__Exercise description__. Pictures stay out; everything else in the listing below is to be restated word for word.

"""

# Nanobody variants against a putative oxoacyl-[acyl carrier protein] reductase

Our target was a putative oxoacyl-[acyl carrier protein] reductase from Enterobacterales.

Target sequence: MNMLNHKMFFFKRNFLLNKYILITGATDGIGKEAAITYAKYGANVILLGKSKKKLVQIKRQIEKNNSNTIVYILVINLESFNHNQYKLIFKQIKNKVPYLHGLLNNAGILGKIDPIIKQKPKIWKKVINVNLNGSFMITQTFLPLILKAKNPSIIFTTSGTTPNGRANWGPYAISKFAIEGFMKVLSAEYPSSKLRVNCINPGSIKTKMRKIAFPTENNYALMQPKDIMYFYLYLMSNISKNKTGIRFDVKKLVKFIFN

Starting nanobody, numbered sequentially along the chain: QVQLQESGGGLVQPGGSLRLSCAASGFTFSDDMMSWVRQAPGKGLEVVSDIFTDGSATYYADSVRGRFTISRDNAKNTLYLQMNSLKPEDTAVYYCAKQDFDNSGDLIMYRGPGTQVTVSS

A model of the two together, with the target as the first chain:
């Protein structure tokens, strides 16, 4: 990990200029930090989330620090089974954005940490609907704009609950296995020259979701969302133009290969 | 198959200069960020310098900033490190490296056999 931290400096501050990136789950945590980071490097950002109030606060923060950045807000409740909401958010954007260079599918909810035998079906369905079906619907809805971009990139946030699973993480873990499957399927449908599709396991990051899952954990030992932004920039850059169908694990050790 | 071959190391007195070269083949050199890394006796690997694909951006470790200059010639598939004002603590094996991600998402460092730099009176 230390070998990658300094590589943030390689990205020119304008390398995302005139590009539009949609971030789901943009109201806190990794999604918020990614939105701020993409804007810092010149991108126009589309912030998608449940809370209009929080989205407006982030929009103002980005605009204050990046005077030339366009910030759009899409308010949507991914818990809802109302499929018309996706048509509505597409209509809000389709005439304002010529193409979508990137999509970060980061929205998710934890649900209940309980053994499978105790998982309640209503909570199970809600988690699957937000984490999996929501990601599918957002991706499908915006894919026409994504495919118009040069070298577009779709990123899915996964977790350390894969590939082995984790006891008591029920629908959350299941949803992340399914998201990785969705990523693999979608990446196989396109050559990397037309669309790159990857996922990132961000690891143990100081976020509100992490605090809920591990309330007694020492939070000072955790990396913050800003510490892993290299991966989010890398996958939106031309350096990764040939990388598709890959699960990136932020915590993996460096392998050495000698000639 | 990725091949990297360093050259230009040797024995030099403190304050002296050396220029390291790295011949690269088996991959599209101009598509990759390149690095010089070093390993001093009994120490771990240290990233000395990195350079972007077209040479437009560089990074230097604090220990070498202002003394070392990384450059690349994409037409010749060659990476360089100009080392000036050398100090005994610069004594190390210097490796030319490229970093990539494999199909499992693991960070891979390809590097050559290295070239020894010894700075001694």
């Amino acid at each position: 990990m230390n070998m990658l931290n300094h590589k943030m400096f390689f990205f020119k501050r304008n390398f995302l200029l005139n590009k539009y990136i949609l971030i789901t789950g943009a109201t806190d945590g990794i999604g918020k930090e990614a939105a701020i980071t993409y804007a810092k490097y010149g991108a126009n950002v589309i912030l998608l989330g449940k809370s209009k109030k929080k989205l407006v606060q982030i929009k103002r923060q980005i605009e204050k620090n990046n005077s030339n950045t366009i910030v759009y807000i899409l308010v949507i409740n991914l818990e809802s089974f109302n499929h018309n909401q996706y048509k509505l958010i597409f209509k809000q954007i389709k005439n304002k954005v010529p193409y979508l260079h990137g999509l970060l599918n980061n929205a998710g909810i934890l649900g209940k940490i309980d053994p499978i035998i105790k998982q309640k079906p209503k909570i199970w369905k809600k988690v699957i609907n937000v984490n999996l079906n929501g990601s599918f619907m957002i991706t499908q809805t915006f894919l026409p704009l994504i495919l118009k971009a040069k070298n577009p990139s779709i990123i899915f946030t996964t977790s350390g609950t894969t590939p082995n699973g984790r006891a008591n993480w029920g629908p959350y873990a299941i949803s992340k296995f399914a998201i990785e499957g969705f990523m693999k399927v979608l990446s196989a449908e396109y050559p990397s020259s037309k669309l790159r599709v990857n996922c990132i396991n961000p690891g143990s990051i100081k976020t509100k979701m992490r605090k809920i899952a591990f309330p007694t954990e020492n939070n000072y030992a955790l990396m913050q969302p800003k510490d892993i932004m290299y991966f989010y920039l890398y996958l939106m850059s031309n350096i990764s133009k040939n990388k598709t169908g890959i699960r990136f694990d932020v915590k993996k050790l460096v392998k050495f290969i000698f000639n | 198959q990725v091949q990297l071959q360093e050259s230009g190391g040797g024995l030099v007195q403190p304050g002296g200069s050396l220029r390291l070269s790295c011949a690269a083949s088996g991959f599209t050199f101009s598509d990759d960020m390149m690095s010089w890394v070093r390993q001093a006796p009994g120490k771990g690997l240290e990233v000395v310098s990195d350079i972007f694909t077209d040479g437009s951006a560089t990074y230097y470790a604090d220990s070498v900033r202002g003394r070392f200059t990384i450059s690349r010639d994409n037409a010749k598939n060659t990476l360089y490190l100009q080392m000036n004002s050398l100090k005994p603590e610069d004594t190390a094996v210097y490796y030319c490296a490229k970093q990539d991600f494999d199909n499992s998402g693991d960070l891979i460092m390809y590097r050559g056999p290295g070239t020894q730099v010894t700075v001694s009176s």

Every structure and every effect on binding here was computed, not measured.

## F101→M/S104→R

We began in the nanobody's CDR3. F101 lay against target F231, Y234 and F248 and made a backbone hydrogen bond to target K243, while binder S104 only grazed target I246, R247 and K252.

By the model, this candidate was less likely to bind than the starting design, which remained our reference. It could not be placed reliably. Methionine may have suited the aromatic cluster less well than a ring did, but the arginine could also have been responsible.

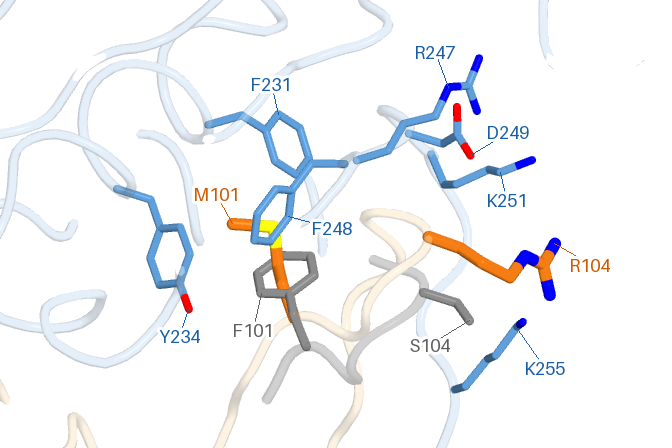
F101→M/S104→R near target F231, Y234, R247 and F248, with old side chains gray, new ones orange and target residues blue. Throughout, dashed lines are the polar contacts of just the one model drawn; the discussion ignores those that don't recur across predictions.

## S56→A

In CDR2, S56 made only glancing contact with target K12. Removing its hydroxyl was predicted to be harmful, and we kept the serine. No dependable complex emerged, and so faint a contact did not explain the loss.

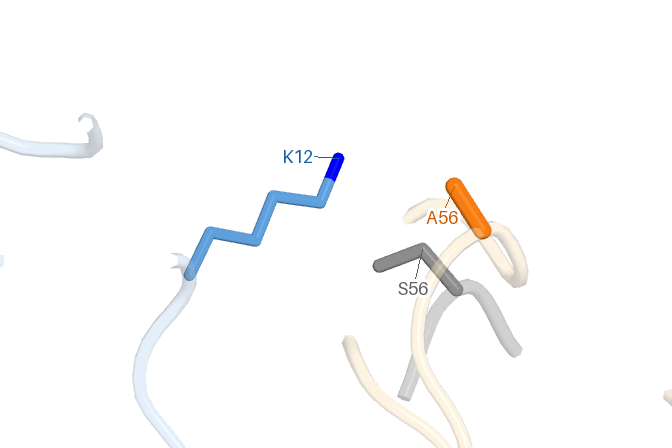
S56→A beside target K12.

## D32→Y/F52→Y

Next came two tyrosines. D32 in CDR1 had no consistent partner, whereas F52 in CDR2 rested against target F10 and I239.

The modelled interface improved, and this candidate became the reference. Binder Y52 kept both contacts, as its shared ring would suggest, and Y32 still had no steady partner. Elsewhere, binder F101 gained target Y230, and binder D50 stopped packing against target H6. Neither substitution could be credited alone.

"""

__Response__.
# Nanobody variants against a putative oxoacyl-[acyl carrier protein] reductase

Our target was a putative oxoacyl-[acyl carrier protein] reductase from Enterobacterales.

Target sequence: MNMLNHKMFFFKRNFLLNKYILITGATDGIGKEAAITYAKYGANVILLGKSKKKLVQIKRQIEKNNSNTIVYILVINLESFNHNQYKLIFKQIKNKVPYLHGLLNNAGILGKIDPIIKQKPKIWKKVINVNLNGSFMITQTFLPLILKAKNPSIIFTTSGTTPNGRANWGPYAISKFAIEGFMKVLSAEYPSSKLRVNCINPGSIKTKMRKIAFPTENNYALMQPKDIMYFYLYLMSNISKNKTGIRFDVKKLVKFIFN

Starting nanobody, numbered sequentially along the chain: QVQLQESGGGLVQPGGSLRLSCAASGFTFSDDMMSWVRQAPGKGLEVVSDIFTDGSATYYADSVRGRFTISRDNAKNTLYLQMNSLKPEDTAVYYCAKQDFDNSGDLIMYRGPGTQVTVSS

A model of the two together, with the target as the first chain:
């Protein structure tokens, strides 16, 4: 990990200029930090989330620090089974954005940490609907704009609950296995020259979701969302133009290969 | 198959200069960020310098900033490190490296056999 931290400096501050990136789950945590980071490097950002109030606060923060950045807000409740909401958010954007260079599918909810035998079906369905079906619907809805971009990139946030699973993480873990499957399927449908599709396991990051899952954990030992932004920039850059169908694990050790 | 071959190391007195070269083949050199890394006796690997694909951006470790200059010639598939004002603590094996991600998402460092730099009176 230390070998990658300094590589943030390689990205020119304008390398995302005139590009539009949609971030789901943009109201806190990794999604918020990614939105701020993409804007810092010149991108126009589309912030998608449940809370209009929080989205407006982030929009103002980005605009204050990046005077030339366009910030759009899409308010949507991914818990809802109302499929018309996706048509509505597409209509809000389709005439304002010529193409979508990137999509970060980061929205998710934890649900209940309980053994499978105790998982309640209503909570199970809600988690699957937000984490999996929501990601599918957002991706499908915006894919026409994504495919118009040069070298577009779709990123899915996964977790350390894969590939082995984790006891008591029920629908959350299941949803992340399914998201990785969705990523693999979608990446196989396109050559990397037309669309790159990857996922990132961000690891143990100081976020509100992490605090809920591990309330007694020492939070000072955790990396913050800003510490892993290299991966989010890398996958939106031309350096990764040939990388598709890959699960990136932020915590993996460096392998050495000698000639 | 990725091949990297360093050259230009040797024995030099403190304050002296050396220029390291790295011949690269088996991959599209101009598509990759390149690095010089070093390993001093009994120490771990240290990233000395990195350079972007077209040479437009560089990074230097604090220990070498202002003394070392990384450059690349994409037409010749060659990476360089100009080392000036050398100090005994610069004594190390210097490796030319490229970093990539494999199909499992693991960070891979390809590097050559290295070239020894010894700075001694």
């Amino acid at each position: 990990m230390n070998m990658l931290n300094h590589k943030m400096f390689f990205f020119k501050r304008n390398f995302l200029l005139n590009k539009y990136i949609l971030i789901t789950g943009a109201t806190d945590g990794i999604g918020k930090e990614a939105a701020i980071t993409y804007a810092k490097y010149g991108a126009n950002v589309i912030l998608l989330g449940k809370s209009k109030k929080k989205l407006v606060q982030i929009k103002r923060q980005i605009e204050k620090n990046n005077s030339n950045t366009i910030v759009y807000i899409l308010v949507i409740n991914l818990e809802s089974f109302n499929h018309n909401q996706y048509k509505l958010i597409f209509k809000q954007i389709k005439n304002k954005v010529p193409y979508l260079h990137g999509l970060l599918n980061n929205a998710g909810i934890l649900g209940k940490i309980d053994p499978i035998i105790k998982q309640k079906p209503k909570i199970w369905k809600k988690v699957i609907n937000v984490n999996l079906n929501g990601s599918f619907m957002i991706t499908q809805t915006f894919l026409p704009l994504i495919l118009k971009a040069k070298n577009p990139s779709i990123i899915f946030t996964t977790s350390g609950t894969t590939p082995n699973g984790r006891a008591n993480w029920g629908p959350y873990a299941i949803s992340k296995f399914a998201i990785e499957g969705f990523m693999k399927v979608l990446s196989a449908e396109y050559p990397s020259s037309k669309l790159r599709v990857n996922c990132i396991n961000p690891g143990s990051i100081k976020t509100k979701m992490r605090k809920i899952a591990f309330p007694t954990e020492n939070n000072y030992a955790l990396m913050q969302p800003k510490d892993i932004m290299y991966f989010y920039l890398y996958l939106m850059s031309n350096i990764s133009k040939n990388k598709t169908g890959i699960r990136f694990d932020v915590k993996k050790l460096v392998k050495f290969i000698f000639n | 198959q990725v091949q990297l071959q360093e050259s230009g190391g040797g024995l030099v007195q403190p304050g002296g200069s050396l220029r390291l070269s790295c011949a690269a083949s088996g991959f599209t050199f101009s598509d990759d960020m390149m690095s010089w890394v070093r390993q001093a006796p009994g120490k771990g690997l240290e990233v000395v310098s990195d350079i972007f694909t077209d040479g437009s951006a560089t990074y230097y470790a604090d220990s070498v900033r202002g003394r070392f200059t990384i450059s690349r010639d994409n037409a010749k598939n060659t990476l360089y490190l100009q080392m000036n004002s050398l100090k005994p603590e610069d004594t190390a094996v210097y490796y030319c490296a490229k970093q990539d991600f494999d199909n499992s998402g693991d960070l891979i460092m390809y590097r050559g056999p290295g070239t020894q730099v010894t700075v001694s009176s």

Every structure and every effect on binding here was computed, not measured.

## F101→M/S104→R

We began in the nanobody's CDR3. F101 lay against target F231, Y234 and F248 and made a backbone hydrogen bond to target K243, while binder S104 only grazed target I246, R247 and K252.

By the model, this candidate was less likely to bind than the starting design, which remained our reference. It could not be placed reliably. Methionine may have suited the aromatic cluster less well than a ring did, but the arginine could also have been responsible.

F101→M/S104→R near target F231, Y234, R247 and F248, with old side chains gray, new ones orange and target residues blue. Throughout, dashed lines are the polar contacts of just the one model drawn; the discussion ignores those that don't recur across predictions.

## S56→A

In CDR2, S56 made only glancing contact with target K12. Removing its hydroxyl was predicted to be harmful, and we kept the serine. No dependable complex emerged, and so faint a contact did not explain the loss.

S56→A beside target K12.

## D32→Y/F52→Y

Next came two tyrosines. D32 in CDR1 had no consistent partner, whereas F52 in CDR2 rested against target F10 and I239.

The modelled interface improved, and this candidate became the reference. Binder Y52 kept both contacts, as its shared ring would suggest, and Y32 still had no steady partner. Elsewhere, binder F101 gained target Y230, and binder D50 stopped packing against target H6. Neither substitution could be credited alone.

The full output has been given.